In this case, the two brothers participated in the paternity study in response to a preview communication from the laboratory support service explaining that the test required the presence of both twins to study each of them separately, as well as the importance of including the mother. We observed 14 alleged father-twin 1 incompatibilities for Y-STRs loci (table 1) while no discrepancies between the alleged father and twin 2 were found allowing us to link twin 2 to the same paternal linage of the alleged father and to exclude twin 1 relationship to him. On the other hand, the analysis of the autosomal markers enabled us to establish the biological paternity of the alleged father in regard to twin 2 while excluding him as the father of twin 1. We also confirmed the biological maternity thus excluding any possibility of an interchange of the twins.

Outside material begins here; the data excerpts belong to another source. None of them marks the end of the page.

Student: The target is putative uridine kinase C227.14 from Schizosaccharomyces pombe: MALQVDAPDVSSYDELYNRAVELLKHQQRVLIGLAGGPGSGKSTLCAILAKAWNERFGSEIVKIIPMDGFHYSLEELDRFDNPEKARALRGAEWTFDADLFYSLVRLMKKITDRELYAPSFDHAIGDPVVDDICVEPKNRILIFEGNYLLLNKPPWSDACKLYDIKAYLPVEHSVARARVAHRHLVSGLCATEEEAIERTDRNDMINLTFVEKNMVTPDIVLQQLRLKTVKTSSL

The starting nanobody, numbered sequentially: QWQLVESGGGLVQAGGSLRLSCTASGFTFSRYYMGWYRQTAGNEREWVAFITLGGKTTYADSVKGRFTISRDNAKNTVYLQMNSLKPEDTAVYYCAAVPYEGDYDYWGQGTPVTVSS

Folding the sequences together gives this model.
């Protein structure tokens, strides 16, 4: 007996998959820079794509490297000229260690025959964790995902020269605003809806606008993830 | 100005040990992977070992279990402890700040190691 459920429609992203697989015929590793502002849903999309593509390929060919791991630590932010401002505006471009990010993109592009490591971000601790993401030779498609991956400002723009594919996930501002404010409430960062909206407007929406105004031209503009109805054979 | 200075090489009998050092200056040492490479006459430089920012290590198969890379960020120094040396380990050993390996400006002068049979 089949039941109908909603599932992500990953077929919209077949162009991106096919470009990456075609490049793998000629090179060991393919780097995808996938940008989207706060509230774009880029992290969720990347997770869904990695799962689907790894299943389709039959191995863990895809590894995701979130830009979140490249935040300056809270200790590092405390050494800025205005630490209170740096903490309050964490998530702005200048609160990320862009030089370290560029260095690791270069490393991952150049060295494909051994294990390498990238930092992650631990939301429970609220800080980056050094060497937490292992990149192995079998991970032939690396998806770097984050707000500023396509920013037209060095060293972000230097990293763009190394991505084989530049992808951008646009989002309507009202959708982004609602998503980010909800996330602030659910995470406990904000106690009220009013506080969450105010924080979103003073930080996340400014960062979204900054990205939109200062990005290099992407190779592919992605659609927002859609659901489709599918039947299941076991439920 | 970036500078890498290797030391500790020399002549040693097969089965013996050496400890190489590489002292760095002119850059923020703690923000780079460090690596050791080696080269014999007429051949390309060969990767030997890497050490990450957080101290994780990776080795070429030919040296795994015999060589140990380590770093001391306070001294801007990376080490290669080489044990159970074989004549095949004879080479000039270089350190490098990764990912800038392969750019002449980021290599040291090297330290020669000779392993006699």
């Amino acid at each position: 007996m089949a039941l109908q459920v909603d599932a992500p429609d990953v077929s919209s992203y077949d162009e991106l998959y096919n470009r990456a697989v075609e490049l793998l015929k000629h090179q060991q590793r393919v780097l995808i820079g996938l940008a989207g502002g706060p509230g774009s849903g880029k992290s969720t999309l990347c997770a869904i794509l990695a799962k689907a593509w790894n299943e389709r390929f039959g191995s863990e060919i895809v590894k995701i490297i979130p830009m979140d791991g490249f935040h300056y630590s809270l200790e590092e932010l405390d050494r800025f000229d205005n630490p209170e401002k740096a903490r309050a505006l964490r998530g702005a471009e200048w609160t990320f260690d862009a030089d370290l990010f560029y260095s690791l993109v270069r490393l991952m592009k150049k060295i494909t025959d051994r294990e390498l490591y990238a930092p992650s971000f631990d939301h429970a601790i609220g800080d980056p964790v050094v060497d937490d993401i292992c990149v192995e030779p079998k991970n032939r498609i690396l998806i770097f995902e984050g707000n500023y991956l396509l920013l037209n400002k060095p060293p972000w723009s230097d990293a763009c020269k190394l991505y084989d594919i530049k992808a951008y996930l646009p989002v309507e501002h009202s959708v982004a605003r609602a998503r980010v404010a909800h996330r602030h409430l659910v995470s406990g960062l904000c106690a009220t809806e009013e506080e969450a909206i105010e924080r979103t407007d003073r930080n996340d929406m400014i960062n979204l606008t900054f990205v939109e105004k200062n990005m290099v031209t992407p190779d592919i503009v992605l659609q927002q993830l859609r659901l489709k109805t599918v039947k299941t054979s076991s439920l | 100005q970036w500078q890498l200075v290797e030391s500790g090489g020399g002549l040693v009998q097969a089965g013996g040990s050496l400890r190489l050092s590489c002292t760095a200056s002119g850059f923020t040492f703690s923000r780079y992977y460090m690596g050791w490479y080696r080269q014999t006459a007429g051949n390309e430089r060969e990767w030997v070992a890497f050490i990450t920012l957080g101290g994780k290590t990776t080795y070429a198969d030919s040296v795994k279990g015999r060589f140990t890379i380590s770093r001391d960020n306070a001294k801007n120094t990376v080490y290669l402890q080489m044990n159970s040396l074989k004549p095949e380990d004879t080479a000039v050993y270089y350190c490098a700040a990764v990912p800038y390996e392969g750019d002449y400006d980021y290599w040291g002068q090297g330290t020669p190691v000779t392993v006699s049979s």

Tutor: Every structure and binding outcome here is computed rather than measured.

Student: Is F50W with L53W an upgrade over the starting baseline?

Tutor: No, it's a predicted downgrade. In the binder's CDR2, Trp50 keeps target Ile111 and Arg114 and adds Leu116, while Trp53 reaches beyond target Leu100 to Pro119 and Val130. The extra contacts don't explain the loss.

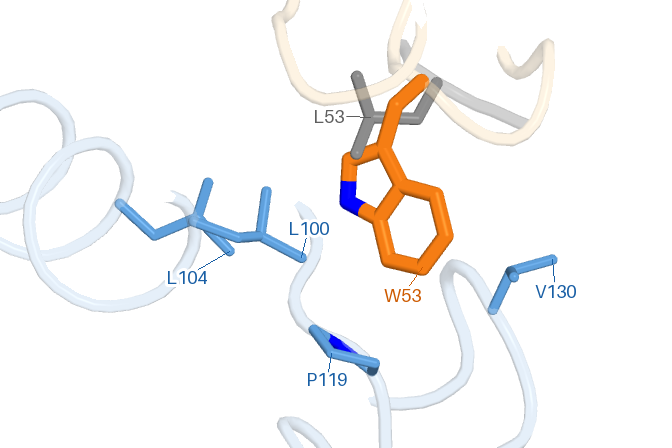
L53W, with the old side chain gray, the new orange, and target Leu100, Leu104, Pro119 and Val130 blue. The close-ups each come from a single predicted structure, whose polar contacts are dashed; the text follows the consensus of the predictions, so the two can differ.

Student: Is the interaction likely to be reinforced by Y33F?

The difference between the birth weight of twin 1 and twin 2 was remarkable (680 g). This has also been mentioned by other authors 4,10,12,22 and is explained by the different gestational age of the children as a consequence of the time elapsed between one fertilization and the second one 21. Some authors assume that the time between the first and the second fertilization is about three or four days, although this time can be even longer (up to 14 days) 1,5,6.
Finally, this outcome allowed us to detect a case of dizygotic twins with different fathers, which is a rare and infrequent event reported in the literature. This case reiterates the need for the participation of both twins in paternity testing as these events happen although their frequency is not high.